From what I remember, the students went to the MBTA and they didn’t want to listen to them in the first place. Now they want to work together and improve the security. Finally the MBTA woke up and got their heads out of the sand.
@aaron: Much more diplomatic about cranial location than I would have been.
:-)
When I heard MIT students where being threatened I knew the EFF would be all over it. Good thing they didn’t go to a state university(sarcasm.)
I wonder where all the non-commercial-interest digital rights advocates that supported the eff went.
I won’t list all the cases the eff has completely ignored over at least the past two and a half years. There execs must of done lunch with the prosecutions execs during the trials.
The system was pathetically covered. If you read the slides it is obvious that the co that build it halfassed it. For instance, the top secret checksum was only 5 bits with a whopping 64 possible permutations. Could brute force that with Legos.
I read some of these cards when they first came out in ’06 and thought it looked simple. The barn door was freaking wide open and the just happened to be the ones to tell the world.
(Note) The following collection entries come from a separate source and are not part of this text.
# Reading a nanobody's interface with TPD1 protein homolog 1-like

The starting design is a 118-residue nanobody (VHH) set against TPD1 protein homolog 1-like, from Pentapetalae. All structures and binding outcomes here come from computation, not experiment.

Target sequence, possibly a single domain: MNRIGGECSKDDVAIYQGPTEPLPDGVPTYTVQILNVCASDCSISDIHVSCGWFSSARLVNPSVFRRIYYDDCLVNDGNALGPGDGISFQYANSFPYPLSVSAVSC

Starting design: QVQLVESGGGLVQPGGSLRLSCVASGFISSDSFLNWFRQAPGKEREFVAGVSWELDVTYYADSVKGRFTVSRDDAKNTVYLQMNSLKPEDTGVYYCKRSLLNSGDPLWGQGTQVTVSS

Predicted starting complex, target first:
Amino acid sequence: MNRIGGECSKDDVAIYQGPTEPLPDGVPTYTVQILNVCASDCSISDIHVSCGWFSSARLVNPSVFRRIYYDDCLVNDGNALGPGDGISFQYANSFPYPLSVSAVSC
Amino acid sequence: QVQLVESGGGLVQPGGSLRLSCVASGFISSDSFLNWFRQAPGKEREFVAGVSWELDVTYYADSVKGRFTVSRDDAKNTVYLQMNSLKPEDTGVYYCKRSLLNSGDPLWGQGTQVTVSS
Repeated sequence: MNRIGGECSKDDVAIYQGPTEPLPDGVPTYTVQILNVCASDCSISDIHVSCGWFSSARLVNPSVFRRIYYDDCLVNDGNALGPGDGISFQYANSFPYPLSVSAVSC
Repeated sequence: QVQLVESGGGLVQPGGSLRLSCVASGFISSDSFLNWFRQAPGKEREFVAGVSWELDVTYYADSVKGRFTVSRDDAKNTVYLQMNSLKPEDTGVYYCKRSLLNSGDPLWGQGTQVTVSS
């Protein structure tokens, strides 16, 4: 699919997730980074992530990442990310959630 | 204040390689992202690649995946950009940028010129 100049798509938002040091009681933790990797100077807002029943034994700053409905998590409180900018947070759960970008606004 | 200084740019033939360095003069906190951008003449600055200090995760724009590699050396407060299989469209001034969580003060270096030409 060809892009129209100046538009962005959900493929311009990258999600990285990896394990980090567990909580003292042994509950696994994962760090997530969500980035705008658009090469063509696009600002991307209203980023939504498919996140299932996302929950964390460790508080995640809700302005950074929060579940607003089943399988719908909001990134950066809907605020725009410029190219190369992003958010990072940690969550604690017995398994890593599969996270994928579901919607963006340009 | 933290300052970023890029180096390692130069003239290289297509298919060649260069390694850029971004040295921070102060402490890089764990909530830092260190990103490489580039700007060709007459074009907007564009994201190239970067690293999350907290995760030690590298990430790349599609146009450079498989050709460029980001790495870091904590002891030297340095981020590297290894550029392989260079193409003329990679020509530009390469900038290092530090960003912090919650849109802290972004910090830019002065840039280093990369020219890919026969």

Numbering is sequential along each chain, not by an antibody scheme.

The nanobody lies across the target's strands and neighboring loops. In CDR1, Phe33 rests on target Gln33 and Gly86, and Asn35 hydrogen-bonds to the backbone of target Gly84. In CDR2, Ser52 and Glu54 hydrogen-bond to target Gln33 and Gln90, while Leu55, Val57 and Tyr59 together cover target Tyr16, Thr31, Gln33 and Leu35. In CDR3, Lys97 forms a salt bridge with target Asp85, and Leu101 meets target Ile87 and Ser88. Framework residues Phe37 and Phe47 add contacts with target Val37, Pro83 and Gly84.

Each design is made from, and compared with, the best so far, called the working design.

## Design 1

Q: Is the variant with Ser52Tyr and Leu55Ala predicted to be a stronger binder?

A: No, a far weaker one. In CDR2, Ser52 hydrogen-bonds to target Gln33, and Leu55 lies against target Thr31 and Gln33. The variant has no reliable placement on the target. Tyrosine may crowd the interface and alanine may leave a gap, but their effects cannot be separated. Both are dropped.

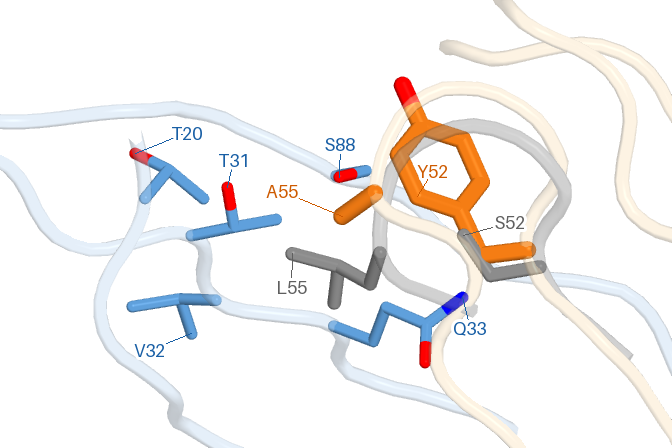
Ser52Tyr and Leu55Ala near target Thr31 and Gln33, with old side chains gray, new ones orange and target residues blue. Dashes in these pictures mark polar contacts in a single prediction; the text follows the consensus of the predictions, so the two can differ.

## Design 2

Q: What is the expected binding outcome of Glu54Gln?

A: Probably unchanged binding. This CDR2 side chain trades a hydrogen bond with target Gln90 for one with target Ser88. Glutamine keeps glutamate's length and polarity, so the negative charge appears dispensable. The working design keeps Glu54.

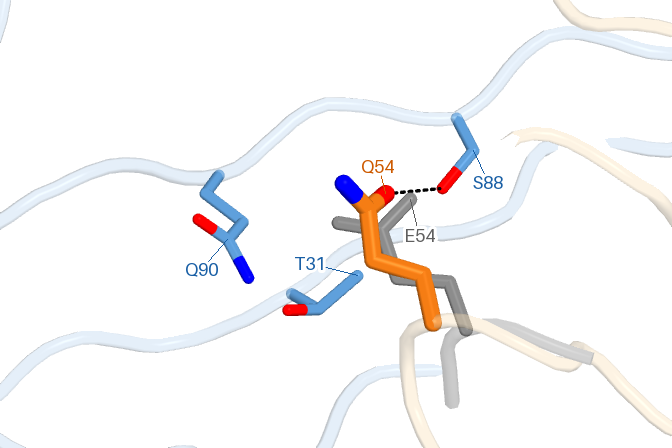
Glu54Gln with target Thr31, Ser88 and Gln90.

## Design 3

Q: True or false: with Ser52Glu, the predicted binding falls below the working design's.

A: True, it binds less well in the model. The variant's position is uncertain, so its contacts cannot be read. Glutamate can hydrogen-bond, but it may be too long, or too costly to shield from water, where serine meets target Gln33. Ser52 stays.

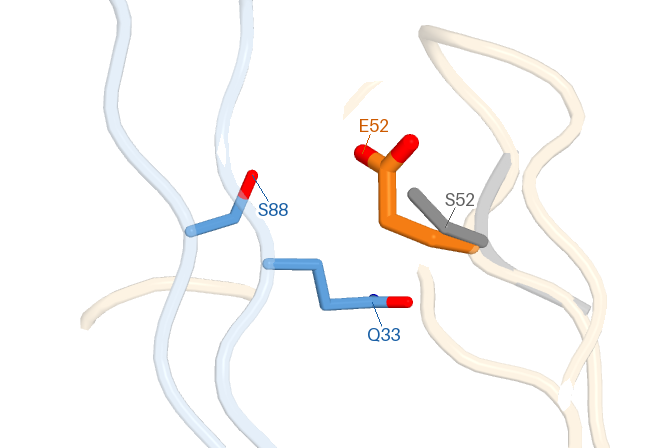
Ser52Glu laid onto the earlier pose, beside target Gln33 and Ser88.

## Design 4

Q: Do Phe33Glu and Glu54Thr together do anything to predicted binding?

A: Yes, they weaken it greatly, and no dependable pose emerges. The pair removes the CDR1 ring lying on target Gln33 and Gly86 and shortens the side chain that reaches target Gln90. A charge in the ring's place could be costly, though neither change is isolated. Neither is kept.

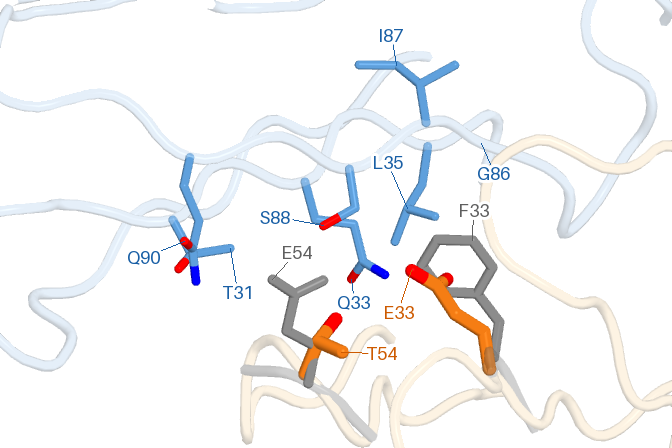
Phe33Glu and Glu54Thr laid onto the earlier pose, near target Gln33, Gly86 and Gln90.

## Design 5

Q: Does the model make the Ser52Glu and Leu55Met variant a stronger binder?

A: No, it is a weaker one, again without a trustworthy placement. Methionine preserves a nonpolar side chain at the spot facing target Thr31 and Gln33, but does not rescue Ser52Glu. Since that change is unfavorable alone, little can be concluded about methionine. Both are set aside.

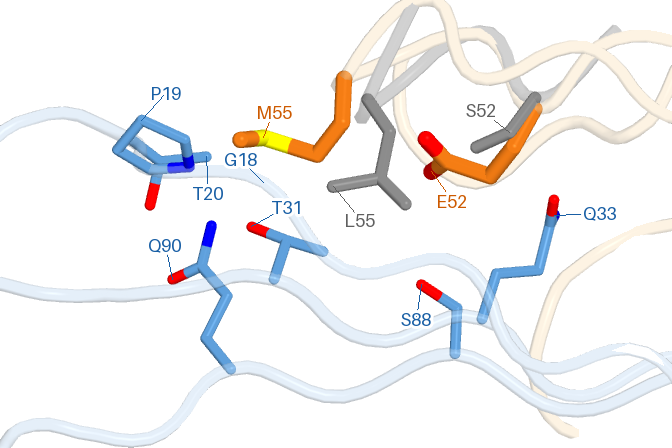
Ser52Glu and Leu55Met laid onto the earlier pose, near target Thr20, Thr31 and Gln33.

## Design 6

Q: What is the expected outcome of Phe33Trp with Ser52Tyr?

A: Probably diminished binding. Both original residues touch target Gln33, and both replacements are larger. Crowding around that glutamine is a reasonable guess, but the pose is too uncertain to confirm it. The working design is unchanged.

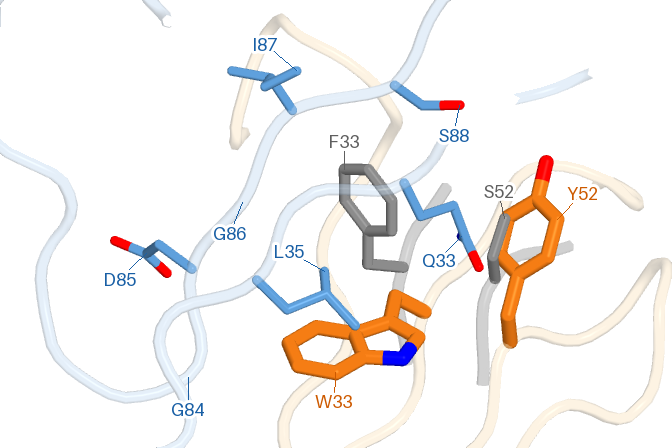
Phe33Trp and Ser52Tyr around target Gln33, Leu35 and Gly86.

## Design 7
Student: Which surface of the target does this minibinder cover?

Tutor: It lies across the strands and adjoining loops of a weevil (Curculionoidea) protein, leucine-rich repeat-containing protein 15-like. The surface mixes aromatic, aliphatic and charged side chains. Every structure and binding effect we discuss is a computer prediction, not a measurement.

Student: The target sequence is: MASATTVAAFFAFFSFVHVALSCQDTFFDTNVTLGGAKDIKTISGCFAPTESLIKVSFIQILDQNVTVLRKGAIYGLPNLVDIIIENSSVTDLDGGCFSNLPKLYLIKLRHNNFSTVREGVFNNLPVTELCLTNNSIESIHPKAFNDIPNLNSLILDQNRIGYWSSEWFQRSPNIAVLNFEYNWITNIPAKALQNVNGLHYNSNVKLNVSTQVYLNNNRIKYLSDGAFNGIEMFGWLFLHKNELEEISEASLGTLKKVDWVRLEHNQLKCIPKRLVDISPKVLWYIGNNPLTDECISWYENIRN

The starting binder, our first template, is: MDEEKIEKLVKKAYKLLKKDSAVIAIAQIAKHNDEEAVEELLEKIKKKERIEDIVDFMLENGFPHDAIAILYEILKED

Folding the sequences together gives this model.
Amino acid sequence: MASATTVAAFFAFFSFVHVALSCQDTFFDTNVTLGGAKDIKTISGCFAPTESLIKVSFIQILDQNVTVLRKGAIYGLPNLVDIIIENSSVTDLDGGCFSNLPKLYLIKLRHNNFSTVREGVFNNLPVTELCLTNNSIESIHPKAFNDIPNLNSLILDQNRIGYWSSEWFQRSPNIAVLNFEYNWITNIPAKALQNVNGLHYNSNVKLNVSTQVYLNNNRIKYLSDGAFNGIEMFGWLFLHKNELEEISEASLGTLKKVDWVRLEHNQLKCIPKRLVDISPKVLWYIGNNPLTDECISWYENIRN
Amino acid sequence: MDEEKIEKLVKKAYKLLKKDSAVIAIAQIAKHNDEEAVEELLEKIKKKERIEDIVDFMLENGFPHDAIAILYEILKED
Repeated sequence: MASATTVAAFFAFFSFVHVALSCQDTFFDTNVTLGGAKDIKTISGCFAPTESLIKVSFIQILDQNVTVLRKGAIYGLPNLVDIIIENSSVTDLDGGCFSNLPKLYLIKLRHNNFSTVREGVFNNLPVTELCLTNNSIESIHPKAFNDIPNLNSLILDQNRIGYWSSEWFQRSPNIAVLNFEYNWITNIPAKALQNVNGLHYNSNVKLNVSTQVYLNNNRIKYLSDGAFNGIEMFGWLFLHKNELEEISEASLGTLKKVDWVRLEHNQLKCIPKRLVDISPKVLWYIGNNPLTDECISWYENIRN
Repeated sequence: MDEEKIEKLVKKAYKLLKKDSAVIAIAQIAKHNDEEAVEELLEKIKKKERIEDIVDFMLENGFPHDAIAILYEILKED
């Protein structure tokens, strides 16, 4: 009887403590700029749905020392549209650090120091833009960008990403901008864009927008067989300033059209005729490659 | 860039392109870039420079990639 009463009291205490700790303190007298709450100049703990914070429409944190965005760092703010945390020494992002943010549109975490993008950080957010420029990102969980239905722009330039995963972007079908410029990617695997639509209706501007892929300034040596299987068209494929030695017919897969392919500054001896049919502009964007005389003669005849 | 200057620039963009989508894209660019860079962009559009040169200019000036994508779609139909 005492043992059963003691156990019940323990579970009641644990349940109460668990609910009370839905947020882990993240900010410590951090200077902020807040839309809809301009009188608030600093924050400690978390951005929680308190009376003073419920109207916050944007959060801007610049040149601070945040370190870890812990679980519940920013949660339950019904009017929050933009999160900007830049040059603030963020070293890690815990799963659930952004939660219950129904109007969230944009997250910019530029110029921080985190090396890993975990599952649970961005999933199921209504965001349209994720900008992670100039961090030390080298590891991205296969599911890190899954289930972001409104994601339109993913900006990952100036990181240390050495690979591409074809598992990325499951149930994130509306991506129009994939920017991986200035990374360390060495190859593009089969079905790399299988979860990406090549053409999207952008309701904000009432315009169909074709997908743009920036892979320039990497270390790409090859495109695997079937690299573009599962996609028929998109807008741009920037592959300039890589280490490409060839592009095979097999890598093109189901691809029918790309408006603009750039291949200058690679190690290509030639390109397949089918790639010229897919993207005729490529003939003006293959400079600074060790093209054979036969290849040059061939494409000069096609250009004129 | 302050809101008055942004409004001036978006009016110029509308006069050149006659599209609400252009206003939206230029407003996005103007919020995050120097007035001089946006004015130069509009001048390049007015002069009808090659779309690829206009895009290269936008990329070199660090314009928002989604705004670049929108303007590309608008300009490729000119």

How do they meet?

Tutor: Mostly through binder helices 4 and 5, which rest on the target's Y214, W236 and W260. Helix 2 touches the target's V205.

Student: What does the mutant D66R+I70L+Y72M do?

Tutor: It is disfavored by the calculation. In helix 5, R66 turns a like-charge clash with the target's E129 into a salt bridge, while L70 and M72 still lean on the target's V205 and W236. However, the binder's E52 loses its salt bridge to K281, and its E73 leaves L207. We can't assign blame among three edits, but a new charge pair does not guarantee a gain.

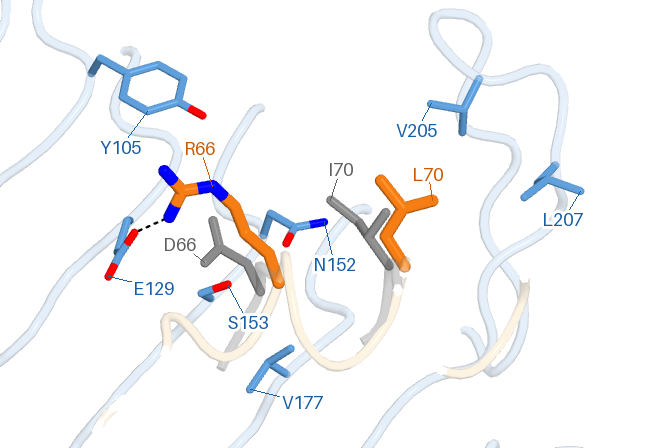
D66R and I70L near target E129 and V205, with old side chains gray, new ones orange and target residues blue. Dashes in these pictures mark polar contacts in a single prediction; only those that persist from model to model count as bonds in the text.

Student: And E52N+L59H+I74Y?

Read up, it is a great hoot, especially the gag request court papers. Starts out with an entire page of credentials by the MBTA security head. Then says the system is supersecure and that no one could easily break in. Even says cards were heavily encrypted. False on all counts when you look at the decon report.
MBTA is a mess, and likely will continue to be. let them blame it all on those insanely smart kids in Cambridge. Who else could pull it off? Its too bad they had to be “MIT” kids to do it, which makes people think that it was very complex, but the folks down at Bunker Hill Community College could have done most of it too.
@joe: Anyone could do it based off the information in the PDF, and probably without it. It would of been cool if it used some type of self modifying code and obfuscation though to make the attack seem sophisticated.
Most people ignored I think because nobody cares about public transit that much.
Could brute force that with Legos. = lulz
Not just could have, but probally did. All the did was expose and fed up system, whereas someone else would have just used the info and said nothing. Sometimes it takes threat to get people to fis there problems. I had to pen test my bank and show the branch manager the results in non-geek to get them to upgrade security, same deal.
The MBTA should have just used custom diversified keys. 192 bit key with diversification would be fine most likely.